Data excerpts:
※ ※ ※
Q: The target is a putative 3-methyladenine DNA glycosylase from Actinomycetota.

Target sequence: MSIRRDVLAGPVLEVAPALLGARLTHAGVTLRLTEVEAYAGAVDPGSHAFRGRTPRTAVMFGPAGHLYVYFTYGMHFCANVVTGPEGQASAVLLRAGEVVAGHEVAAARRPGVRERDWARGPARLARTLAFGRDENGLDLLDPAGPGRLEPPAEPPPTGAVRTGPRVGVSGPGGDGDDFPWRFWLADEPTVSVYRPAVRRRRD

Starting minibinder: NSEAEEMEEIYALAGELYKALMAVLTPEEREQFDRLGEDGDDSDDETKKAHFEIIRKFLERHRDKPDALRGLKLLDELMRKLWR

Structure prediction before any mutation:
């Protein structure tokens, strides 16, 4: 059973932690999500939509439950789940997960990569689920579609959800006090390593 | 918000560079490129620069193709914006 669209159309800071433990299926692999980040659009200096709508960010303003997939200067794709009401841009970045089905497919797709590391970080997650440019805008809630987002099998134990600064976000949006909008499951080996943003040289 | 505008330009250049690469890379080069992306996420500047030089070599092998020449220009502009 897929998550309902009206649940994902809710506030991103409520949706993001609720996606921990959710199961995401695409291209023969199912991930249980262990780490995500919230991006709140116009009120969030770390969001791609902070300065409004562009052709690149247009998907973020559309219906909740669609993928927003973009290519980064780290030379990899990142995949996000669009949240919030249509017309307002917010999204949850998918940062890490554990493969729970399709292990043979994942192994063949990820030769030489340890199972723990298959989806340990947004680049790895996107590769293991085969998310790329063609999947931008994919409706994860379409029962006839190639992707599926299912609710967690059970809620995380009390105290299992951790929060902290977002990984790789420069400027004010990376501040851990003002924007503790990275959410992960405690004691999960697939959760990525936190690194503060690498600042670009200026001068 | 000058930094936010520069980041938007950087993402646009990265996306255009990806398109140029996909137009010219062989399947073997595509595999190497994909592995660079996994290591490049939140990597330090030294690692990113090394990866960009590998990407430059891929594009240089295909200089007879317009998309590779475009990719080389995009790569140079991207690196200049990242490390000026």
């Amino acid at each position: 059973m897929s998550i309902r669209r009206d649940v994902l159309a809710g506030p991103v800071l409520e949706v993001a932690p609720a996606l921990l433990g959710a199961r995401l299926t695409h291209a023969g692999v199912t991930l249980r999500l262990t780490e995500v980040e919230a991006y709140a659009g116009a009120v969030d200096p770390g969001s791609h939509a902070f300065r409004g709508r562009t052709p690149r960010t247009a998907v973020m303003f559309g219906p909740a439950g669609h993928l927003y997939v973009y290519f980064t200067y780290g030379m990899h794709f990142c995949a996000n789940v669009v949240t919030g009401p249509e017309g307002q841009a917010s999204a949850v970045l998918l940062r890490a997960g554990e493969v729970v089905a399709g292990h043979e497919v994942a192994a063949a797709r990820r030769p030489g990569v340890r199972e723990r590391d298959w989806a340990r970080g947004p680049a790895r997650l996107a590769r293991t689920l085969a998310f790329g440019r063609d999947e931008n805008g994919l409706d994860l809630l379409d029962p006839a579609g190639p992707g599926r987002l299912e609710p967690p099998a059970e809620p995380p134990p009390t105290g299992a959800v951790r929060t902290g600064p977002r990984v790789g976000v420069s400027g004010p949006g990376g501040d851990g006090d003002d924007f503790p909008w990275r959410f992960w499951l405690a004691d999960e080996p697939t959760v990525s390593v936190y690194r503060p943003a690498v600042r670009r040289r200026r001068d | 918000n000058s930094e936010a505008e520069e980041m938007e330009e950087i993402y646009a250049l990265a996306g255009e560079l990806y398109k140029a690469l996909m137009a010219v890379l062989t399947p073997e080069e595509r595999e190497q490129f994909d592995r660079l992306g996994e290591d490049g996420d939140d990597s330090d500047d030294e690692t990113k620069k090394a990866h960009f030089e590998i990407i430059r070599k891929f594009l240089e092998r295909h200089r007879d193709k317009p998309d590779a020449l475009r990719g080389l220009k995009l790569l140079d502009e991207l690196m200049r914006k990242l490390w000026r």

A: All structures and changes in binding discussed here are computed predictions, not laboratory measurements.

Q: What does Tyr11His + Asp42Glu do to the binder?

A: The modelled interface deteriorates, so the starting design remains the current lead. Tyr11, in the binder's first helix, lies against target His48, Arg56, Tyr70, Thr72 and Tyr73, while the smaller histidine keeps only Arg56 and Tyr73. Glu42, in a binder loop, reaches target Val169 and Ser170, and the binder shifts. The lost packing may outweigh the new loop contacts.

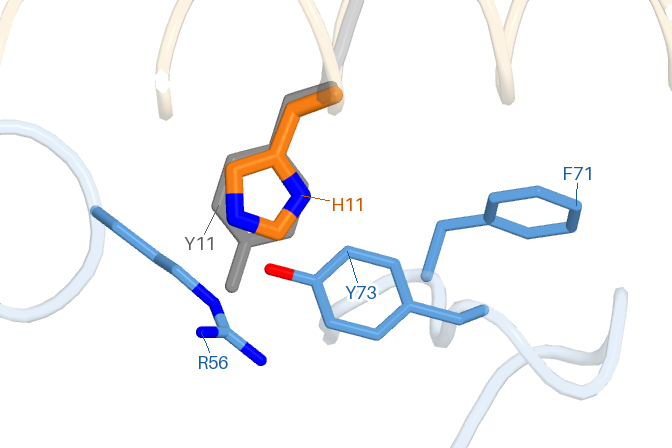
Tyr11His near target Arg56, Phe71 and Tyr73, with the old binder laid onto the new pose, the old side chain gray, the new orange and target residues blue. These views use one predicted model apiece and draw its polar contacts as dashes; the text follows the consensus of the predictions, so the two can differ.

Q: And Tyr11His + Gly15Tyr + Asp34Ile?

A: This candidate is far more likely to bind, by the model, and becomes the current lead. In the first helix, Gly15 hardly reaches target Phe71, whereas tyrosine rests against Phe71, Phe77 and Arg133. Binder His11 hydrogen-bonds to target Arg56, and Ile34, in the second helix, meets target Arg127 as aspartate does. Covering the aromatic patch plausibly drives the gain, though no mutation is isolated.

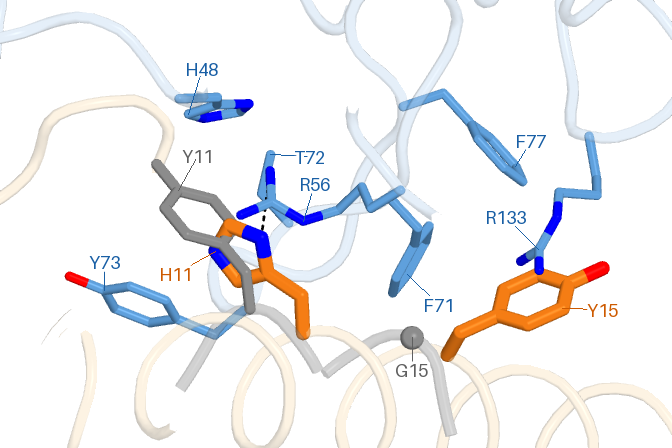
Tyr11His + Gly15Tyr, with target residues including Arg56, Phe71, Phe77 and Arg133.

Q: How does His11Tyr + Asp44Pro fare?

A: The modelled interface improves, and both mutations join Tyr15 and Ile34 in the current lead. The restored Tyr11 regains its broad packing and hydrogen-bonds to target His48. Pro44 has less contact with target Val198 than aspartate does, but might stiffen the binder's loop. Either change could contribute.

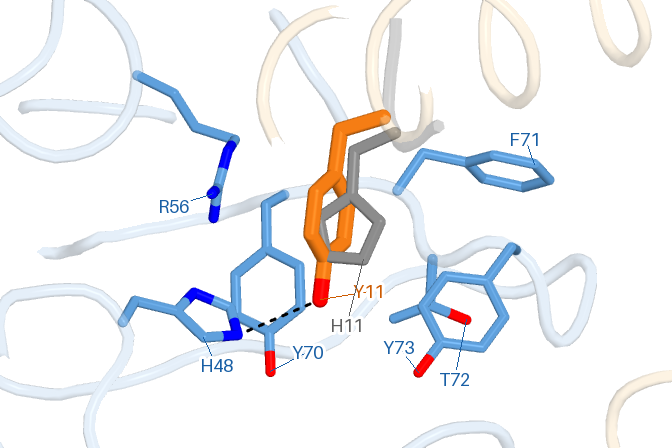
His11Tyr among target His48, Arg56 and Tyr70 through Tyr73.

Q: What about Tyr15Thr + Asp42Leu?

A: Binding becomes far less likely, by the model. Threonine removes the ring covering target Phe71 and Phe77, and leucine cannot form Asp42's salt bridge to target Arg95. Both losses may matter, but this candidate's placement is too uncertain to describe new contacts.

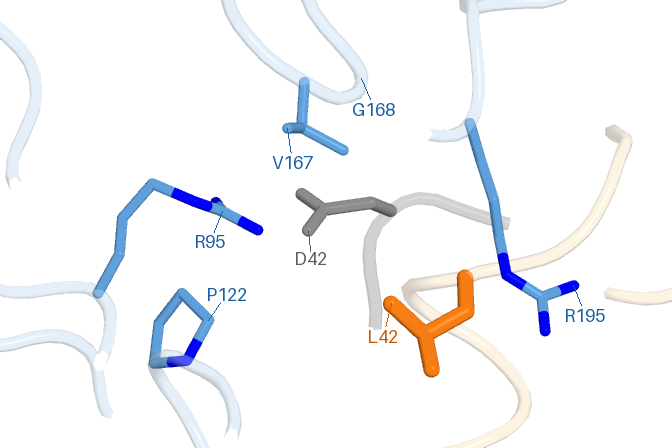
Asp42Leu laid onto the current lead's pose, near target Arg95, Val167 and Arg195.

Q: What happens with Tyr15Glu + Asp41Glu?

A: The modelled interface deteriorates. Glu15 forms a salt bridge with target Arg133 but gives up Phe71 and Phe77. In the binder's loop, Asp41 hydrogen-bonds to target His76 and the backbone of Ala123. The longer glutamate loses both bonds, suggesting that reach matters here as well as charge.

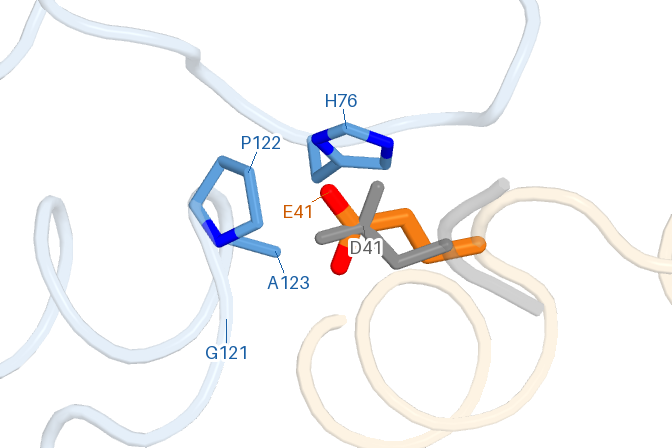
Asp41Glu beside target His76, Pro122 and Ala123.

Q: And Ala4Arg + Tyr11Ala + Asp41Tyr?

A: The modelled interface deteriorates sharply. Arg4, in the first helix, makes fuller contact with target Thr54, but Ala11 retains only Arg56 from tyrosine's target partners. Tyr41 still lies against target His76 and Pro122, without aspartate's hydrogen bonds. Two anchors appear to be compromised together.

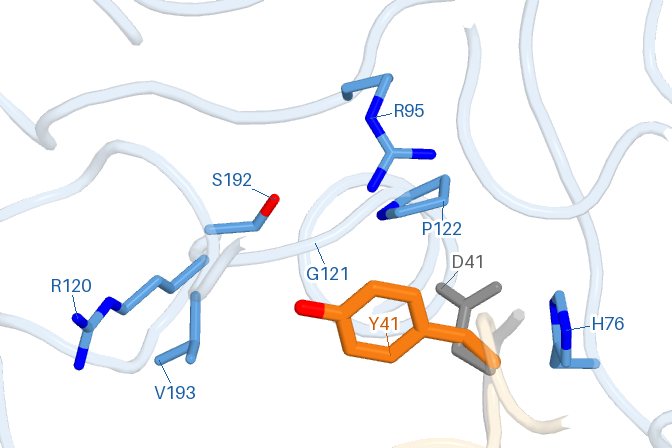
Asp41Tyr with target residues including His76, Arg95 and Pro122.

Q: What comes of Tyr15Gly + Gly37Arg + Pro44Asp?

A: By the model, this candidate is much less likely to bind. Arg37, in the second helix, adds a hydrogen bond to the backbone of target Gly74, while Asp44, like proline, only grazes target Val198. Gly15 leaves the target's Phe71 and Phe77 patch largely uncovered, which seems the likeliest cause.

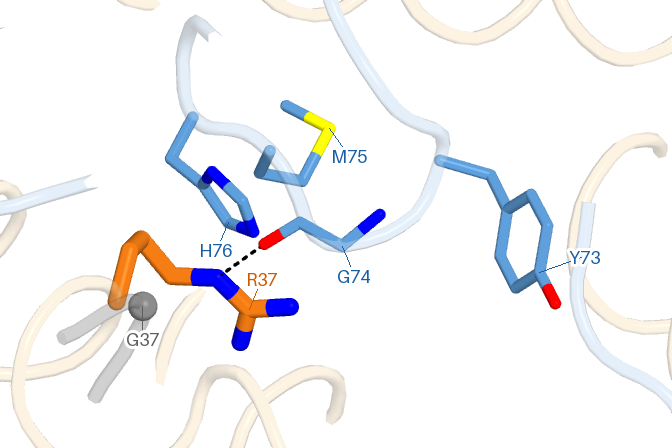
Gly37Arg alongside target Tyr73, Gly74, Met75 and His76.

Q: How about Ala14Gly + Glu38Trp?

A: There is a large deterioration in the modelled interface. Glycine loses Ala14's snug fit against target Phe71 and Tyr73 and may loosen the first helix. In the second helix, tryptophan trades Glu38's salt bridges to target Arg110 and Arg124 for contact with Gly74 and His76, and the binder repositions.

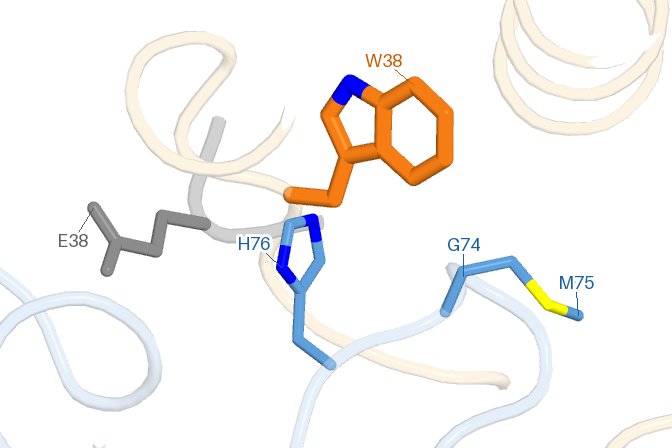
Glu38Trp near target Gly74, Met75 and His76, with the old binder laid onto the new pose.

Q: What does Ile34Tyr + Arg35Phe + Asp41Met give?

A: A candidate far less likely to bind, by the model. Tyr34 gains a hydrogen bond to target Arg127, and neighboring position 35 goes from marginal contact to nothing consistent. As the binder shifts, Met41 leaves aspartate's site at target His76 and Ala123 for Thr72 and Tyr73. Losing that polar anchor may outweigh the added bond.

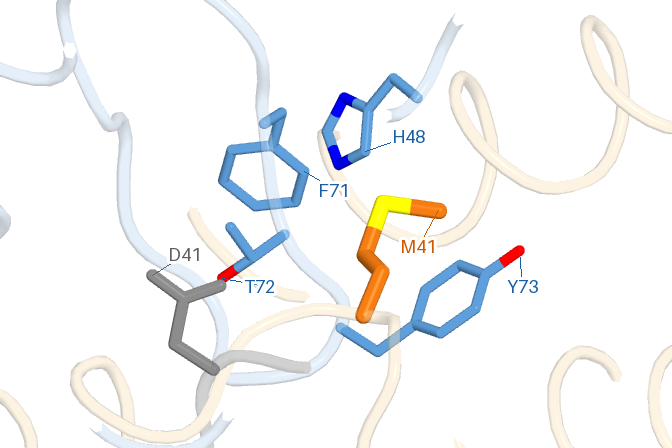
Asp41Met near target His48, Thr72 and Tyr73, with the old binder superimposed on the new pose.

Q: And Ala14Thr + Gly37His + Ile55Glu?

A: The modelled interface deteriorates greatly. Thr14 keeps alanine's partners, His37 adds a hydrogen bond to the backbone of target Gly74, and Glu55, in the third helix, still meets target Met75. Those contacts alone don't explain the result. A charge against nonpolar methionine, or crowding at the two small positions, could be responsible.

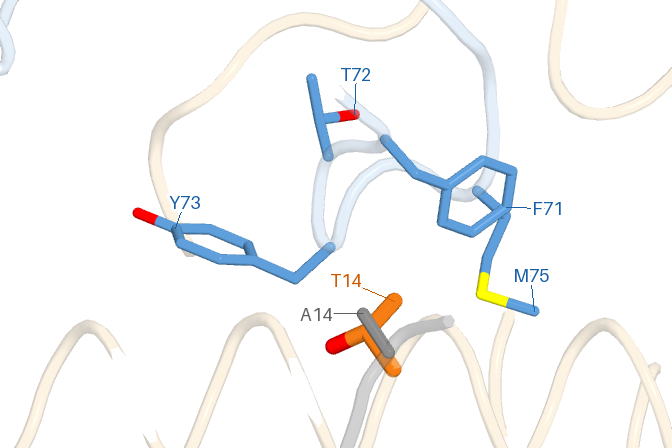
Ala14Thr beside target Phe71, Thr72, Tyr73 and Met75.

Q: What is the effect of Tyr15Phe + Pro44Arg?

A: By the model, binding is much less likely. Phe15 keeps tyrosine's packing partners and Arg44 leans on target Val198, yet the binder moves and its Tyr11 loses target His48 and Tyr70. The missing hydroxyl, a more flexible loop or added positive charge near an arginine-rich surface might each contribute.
※ ※ ※
> [ASSIGNED TASK] Copy word for word only the lines above from the one with "A: By the model, this" through the one with "Q: How about Ala14Gly + Glu38Trp?". Leave pictures out.

> [YOUR SOLUTION]
A: By the model, this candidate is much less likely to bind. Arg37, in the second helix, adds a hydrogen bond to the backbone of target Gly74, while Asp44, like proline, only grazes target Val198. Gly15 leaves the target's Phe71 and Phe77 patch largely uncovered, which seems the likeliest cause.

Gly37Arg alongside target Tyr73, Gly74, Met75 and His76.

Q: How about Ala14Gly + Glu38Trp?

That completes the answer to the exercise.